Like other cities emerging from the long shadow of COVID-19, Baltimore must restart its economy with dwindling tax dollars. If the city is smart about it, it can unleash literally billions of dollars in economic development at almost zero cost. How? Encourage residents to invest in their favorite local businesses.
Local businesses are the lifeblood of our communities. Depending on how you define “local,” they are responsible for 60% to 80% of the economy’s jobs and output. Historically they have been as profitable and competitive as Fortune 500 companies.
They also are our social anchors. There’s compelling evidence that communities with thriving local businesses have lower rates of crime and poverty, and higher rates of giving, volunteering, and voting.
The effects of COVID-19 on Baltimore businesses has already been tragic. Over the past few weeks alone, announced closures have included treasured favorites like Maisey’s, City Café, and Ma Petite Shoe. And with a COVID-19 vaccine still months away, many more businesses are on the verge of disappearing.
Most calls to action have focused on residents’ power as consumers. Carryout from your favorite restaurant! Buy a gift card from your local hardware store!
While these actions are valuable, there is another, more powerful way that Baltimoreans can help ensure local businesses thrive: Invest in them.
In a healthy capital market, 60-80% of our long-term savings would support 60-80% of our businesses —especially those businesses so closely tied to our community’s well-being. In fact, almost none of our savings touch these businesses.
U.S. households now hold $56 trillion in long-term investments in stocks, bonds, mutual funds, pension funds, and insurance funds. If we fixed our investment system, if we moved just 60% of $56 trillion from Wall Street to Main Street, every community would enjoy about $100,000 of additional capital per resident. Metro Baltimore, with 2.3 million residents, would have $23 billion to invest in its small business sector.
But who needs perfection? Even the shift of 10%, 5%, or just 1% of our retirement savings would generate an unprecedented boost in our economy.
Thanks to recent changes in securities laws, small businesses can now raise money easily and affordably from grassroots investors. Investment crowdfunding enables businesses to get the capital they need directly from their customers or fans. That was not true during the last economic turndown in 2008.
Starting in 2016, approximately 432,000 investors — the vast majority neither “accredited” nor wealthy — have put $340 million into 2,200 companies. The most successful entrepreneurs have been female and nonwhite, precisely those businesspeople most overlooked by existing markets.
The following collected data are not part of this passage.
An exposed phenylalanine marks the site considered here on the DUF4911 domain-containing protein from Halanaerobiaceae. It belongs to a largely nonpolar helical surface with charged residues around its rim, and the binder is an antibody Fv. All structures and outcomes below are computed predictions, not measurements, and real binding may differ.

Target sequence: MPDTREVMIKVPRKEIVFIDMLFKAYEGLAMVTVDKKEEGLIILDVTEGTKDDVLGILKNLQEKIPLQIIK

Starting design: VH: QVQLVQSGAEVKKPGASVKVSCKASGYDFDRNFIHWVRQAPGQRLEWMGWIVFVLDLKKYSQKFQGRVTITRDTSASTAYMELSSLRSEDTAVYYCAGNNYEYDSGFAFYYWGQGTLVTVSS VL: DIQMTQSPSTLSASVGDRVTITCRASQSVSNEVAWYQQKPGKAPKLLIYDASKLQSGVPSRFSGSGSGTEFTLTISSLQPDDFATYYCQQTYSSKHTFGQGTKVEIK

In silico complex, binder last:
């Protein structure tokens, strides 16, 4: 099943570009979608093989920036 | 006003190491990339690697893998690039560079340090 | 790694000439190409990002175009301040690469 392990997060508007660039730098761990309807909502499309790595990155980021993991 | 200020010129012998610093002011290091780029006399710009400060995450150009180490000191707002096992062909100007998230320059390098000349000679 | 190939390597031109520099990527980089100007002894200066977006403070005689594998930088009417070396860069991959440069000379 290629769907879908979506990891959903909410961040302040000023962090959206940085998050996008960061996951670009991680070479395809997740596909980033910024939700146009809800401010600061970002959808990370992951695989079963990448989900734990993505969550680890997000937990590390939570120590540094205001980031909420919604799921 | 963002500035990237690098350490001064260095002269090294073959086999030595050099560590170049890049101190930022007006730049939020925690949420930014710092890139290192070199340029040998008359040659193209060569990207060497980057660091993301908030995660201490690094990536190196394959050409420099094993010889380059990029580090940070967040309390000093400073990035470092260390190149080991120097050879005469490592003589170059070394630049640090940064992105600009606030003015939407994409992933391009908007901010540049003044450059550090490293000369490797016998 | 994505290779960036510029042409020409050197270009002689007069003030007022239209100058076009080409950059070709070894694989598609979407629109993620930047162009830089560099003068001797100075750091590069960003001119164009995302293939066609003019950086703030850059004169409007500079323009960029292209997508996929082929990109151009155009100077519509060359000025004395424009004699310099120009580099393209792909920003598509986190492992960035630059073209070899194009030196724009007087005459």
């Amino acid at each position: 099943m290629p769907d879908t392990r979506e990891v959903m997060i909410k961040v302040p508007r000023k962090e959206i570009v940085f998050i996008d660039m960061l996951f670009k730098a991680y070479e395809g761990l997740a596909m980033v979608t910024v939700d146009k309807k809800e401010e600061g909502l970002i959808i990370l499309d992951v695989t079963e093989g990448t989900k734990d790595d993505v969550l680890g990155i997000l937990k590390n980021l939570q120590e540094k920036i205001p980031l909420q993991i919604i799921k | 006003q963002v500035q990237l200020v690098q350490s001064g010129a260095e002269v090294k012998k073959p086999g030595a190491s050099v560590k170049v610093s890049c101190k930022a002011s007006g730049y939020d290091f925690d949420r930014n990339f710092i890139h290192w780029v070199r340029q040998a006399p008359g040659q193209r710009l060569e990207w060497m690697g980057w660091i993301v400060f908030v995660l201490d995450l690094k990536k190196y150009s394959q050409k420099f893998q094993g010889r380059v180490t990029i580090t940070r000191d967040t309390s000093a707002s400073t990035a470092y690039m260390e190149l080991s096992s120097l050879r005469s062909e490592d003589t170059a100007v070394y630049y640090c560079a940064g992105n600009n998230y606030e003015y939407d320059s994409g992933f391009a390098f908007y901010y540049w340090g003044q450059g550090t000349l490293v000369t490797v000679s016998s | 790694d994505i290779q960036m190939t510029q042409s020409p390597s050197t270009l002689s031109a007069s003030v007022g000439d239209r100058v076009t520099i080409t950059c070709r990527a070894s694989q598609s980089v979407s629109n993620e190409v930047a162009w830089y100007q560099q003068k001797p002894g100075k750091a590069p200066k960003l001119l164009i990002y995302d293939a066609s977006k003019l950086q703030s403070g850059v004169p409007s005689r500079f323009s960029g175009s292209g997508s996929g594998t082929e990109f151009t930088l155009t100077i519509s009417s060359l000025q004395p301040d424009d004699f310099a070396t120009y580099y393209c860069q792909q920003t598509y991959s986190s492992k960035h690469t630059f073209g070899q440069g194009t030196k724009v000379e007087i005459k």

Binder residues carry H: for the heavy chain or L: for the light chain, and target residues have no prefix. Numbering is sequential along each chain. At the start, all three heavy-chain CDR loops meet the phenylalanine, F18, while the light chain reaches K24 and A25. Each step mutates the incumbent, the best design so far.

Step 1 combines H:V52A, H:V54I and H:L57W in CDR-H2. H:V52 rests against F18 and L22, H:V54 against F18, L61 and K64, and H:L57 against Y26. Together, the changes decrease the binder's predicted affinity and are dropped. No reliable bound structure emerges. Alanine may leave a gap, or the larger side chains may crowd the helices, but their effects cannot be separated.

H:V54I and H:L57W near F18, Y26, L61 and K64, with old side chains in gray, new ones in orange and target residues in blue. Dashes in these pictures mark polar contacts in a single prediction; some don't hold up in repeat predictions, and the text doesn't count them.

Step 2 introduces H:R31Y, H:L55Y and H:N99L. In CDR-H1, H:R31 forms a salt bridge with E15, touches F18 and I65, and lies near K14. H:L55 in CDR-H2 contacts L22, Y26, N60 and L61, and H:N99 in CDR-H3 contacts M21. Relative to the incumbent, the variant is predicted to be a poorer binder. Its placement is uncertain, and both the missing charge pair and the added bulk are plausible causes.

What’s especially promising for Baltimoreans is that our city is home to the only locally focused grassroots crowdfunding platform in the nation, the Maryland Neighborhood Exchange. This nonprofit effort has been working over the past year to educate local businesses and community residents about the virtues of crowdfunding, introduce them to federally-licensed online “portals” where investment transactions are allowed, and ensure businesses with crowdfunding campaigns develop the strategies they need to reach their campaign goals.
Baltimore businesses not only can access the capital they need, but by converting their customers into investors, they can create armies of supporters with a powerful incentive to use and promote their businesses as much as possible.
These businesses, in turn, will help their neighborhoods thrive. They also will be paying returns to resident investors rather than to an outside corporate bank, thus enabling Baltimoreans to build wealth and benefit from local business growth.
Businesses can crowdfund traditional loans, offer equity, or even offer residents a small percentage of their profits overtime, a model that could be desirable during this pandemic since businesses won’t re-pay until they are again making money.
Given this model’s potential, we are eager to raise awareness about it citywide. But we can’t do this alone — this needs to become a municipal priority. We urge the city and its philanthropic community to:
All these actions would cost something, but we challenge anyone in the city to show another strategy that would be such a win for residents and businesses, and generate billions of dollars off economic growth, at such a low cost. Skeptics should heed the immortal words of Sir Francis Bacon: “It would be an unsound fancy and self-contradictory to expect that things which have never yet been done can be done except by means which have never yet been tried.”
Michael Shuman and Stephanie Geller are co-founders of the Maryland Neighborhood Exchange. Shuman also is the author of “Put Your Money Where Your Life Is: How to Invest Locally Using Self-Directed IRAs and Solo 401ks,” and Stephanie spearheads the local nonprofit initiative, Community Wealth Builders.